A. E. Köchert (sometimes spelled Koechert) is one of the oldest jewellers in Austria, founded by Jakob Heinrich Köchert in 1814. It is a family business known as the "Jeweler of the Emperors and Kings".

== History ==
The Frenchman Emmanuel Pioté (or Peyote) opened a goldsmith shop in Vienna in 1814, the same year the Congress of Vienna took place, giving a great visibility to the newly-founded shop. In 1819, Heinrich Köchert joined in as an associate (he was from a German family of carpenters), and married Pioté's sister-in-law. By 1827, Prince Metternich was the most prestigious client of the goldsmith shop Pioté and Köchert. When the emperor Francis II contracted Pioté and Köchert to create a golden box for the ambassador, the shop became the first official jeweler to the King («Kaiserlich-Königlicher Hofjuwelier»). The goldsmiths also made the 27-star hairpins for Empress Elisabeth of Austria (the «Sisi Sterne») that launched a new fashion in Europe. Alexander Emmanuel Köchert was tasked in 1844 with adding pearls to the Imperial Crown of Austria. The shop was located in the Palais Pallavicini before it moved to Hoher Markt 15 in 1873 in a shop designed by Theophil Hansen. Pioté retired in 1848 and Köchert became the sole owner.
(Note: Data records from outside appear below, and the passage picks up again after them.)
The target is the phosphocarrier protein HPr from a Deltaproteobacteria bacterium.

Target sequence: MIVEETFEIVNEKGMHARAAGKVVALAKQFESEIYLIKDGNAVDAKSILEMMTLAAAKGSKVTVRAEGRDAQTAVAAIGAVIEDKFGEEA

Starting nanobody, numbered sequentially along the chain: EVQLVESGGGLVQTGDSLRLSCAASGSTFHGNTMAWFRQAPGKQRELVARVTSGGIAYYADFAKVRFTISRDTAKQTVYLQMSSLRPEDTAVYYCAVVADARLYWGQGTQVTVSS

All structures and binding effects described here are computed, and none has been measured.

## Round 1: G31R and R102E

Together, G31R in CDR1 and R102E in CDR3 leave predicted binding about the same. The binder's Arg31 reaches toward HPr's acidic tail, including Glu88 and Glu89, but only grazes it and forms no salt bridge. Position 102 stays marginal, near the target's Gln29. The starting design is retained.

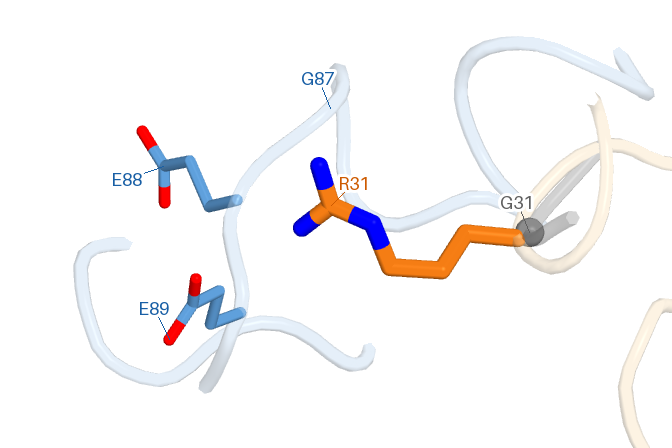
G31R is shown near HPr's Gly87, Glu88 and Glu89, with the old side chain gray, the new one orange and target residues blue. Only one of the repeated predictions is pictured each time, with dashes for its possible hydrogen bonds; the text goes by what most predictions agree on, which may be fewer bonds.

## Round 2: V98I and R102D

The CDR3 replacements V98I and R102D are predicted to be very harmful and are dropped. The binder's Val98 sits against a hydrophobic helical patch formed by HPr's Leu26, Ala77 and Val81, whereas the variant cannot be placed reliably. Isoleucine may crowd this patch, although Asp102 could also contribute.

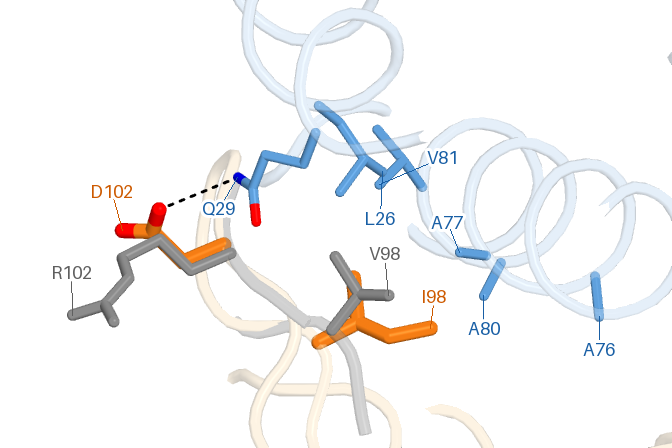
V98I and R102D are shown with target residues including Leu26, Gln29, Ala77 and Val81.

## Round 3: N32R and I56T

The royal crown of the Empress Elisabeth made by Köchert was stolen in 1998 by Gerald Blanchard, and recovered 9 years later in Winnipeg, Canada.

In 2005 the company opened a new branch in Salzburg. In 2014, the Köchert family became a Henokiens association member after celebrating its 200th anniversary.

== Governance ==
A. E. Köchert is headed by Christoph and Florian Köchert. The founders of the dynasty have set up a rule that only two heirs could own the family business at any given time.